Shaun Cooper smiling at the camera. He is wearing a suit Image source, Lighthouse
Image caption,

Shaun Cooper is the first senior member of the group that the authorities have taken this kind of action against

  • Published

An arrest warrant has been issued for a senior member of Lighthouse, the life-coaching group which was the subject of the BBC podcast series, A Very British Cult.

The warrant was issued for Shaun Cooper, a director of the group's business entity Lighthouse International Group Holdings Trading LLP, for failing to attend court.

Cooper is the first senior member of the group that the authorities have taken this kind of action against.

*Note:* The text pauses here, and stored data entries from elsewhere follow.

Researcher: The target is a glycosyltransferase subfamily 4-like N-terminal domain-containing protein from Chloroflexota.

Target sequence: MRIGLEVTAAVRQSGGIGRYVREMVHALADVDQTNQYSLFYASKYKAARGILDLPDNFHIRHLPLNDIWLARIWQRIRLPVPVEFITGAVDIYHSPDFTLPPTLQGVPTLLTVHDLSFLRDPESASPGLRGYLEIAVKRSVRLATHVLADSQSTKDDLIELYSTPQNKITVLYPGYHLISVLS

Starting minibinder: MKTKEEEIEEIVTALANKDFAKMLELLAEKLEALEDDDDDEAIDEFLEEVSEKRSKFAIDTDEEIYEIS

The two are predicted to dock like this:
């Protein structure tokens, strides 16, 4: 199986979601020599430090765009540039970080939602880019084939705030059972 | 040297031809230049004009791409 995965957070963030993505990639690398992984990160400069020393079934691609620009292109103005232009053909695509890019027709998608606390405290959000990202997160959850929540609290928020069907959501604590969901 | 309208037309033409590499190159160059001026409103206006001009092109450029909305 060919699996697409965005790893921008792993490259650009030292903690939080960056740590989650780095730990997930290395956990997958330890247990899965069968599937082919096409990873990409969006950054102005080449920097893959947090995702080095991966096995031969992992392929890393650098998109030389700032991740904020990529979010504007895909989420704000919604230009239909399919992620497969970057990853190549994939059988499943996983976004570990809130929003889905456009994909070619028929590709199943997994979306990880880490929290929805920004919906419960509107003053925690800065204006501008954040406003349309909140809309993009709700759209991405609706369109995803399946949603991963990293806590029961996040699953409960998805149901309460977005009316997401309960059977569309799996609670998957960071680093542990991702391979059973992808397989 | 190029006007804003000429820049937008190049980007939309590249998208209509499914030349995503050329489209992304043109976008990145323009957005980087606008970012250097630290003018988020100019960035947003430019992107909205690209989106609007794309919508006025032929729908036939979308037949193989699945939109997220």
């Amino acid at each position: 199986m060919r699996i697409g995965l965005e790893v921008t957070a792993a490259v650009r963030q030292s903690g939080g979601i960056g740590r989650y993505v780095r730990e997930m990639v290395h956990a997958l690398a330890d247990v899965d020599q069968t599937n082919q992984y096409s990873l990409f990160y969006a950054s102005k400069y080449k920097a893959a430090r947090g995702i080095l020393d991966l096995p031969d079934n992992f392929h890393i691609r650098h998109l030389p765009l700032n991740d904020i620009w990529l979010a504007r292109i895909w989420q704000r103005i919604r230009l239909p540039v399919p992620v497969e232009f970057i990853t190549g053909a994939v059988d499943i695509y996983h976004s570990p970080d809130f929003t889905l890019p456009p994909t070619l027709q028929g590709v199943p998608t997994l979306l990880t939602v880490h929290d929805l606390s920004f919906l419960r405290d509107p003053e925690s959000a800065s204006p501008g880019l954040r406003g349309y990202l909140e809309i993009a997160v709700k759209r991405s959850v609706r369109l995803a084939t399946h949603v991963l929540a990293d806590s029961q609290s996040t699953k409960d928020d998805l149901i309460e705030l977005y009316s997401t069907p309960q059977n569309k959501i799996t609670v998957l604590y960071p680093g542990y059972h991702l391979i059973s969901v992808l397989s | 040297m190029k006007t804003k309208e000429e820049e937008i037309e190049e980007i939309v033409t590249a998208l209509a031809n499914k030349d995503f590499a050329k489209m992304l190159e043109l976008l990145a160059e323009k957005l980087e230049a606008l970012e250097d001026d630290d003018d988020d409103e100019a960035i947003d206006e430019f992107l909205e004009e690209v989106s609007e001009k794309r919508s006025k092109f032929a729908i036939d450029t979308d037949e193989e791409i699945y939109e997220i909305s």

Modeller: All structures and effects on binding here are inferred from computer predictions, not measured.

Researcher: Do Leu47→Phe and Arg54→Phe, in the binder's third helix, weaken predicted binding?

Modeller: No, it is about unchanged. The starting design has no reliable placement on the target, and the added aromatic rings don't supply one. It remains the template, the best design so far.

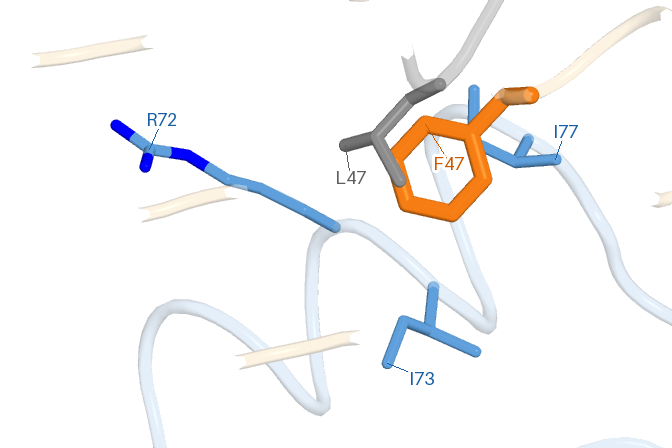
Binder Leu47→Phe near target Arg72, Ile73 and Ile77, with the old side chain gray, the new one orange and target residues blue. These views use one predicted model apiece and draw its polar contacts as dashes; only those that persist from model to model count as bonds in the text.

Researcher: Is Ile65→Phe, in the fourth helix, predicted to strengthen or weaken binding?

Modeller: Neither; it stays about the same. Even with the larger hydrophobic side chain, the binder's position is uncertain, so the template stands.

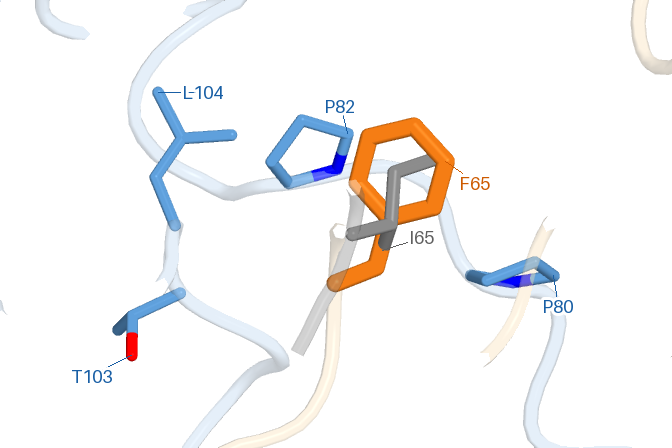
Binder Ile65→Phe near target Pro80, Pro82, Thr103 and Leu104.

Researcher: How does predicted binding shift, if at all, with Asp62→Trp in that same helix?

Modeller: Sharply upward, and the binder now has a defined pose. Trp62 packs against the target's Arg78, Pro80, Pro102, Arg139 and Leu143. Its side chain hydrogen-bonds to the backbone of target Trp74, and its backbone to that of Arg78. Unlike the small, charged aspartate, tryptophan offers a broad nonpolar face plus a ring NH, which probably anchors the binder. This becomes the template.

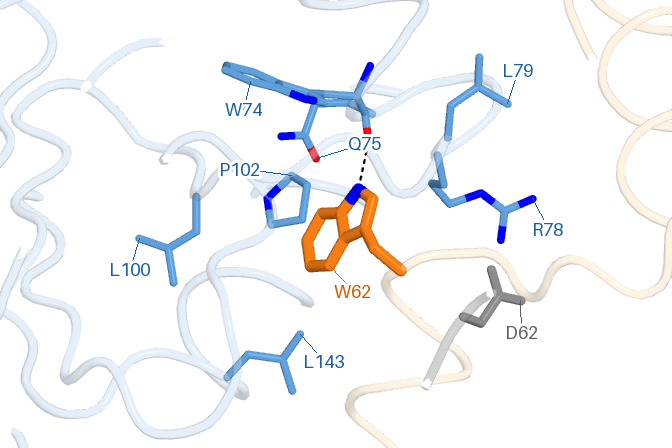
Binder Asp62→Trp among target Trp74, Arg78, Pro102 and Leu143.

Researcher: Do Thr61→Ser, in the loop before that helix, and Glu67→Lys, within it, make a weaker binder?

Lighthouse began as a life coaching organisation founded by a man called Paul Waugh. But a BBC investigation exposed it as an organisation that ruined the lives of its members and tried to silence any critics.

In the two years since the BBC published its investigation, several people have left the group and are rebuilding their lives. But a small, committed group of members - now calling themselves Lighthouse Global Media - remain devoted to Paul Waugh. They deny that Lighthouse is a cult.

Following a separate investigation into Lighthouse conducted by the Insolvency Service, the High Court in London shut down the business entity "in the public interest" in March 2023, on the grounds that it had filed false or misleading accounts and not cooperated with the investigation.

The Insolvency Service investigation established that, between August 2014 and July 2022, the group received more than £2.4m income - even though it had not declared any assets or income.

Since then, the High Court has requested that all four company directors – Paul Waugh, Chris Nash, Shaun Cooper and Warren Vaughan – cooperate with the Official Receiver's ongoing efforts to identify any assets to pay those owed money by Lighthouse.

Paul Waugh, the leader, moved to South Africa shortly after the company was shut down, along with Chris Nash. Both Waugh and Nash have failed to comply with a November 2024 court order to turn over Lighthouse's financial records. According to Lighthouse's letters to the court, this is because both are suffering from Post-Traumatic Stress Disorder (PTSD).

According to Daniel Curthoys, in court for the Official Receiver, Shaun Cooper had also failed to turn up for any of the numerous interviews arranged by investigators.

At a hearing on the 25 February 2025, the court was told, in a letter from Cooper's Lighthouse colleagues, that he was suffering from depression and anxiety, and had left the country. The letter was accompanied by heavily-redacted medical notes.

Insolvency and Companies Court Judge Sebastian Prentis said Lighthouse's letter was "a very long way short" of explaining why Cooper had failed to appear or provide any information to the two-year investigation into Lighthouse.

Granting the application for an arrest warrant, he noted that despite the claims made in Lighthouse's letter, Cooper was apparently well enough to leave Britain. Cooper's whereabouts are currently unknown.

Of the four former directors, only Warren Vaughan has so far cooperated. At an earlier court hearing, he told the investigators he had left Lighthouse.

In response to the investigation by the Insolvency Service, Lighthouse set up a website criticising the service, accusing it of "bullying" the group.

The site says that "Lighthouse refuses to comply with the Insolvency Service's demands, beyond the bear [sic] minimum necessary, on the basis that any 'investigation' has been falsely triggered by malicious and vindictive individuals and is thereby corrupt and invalid."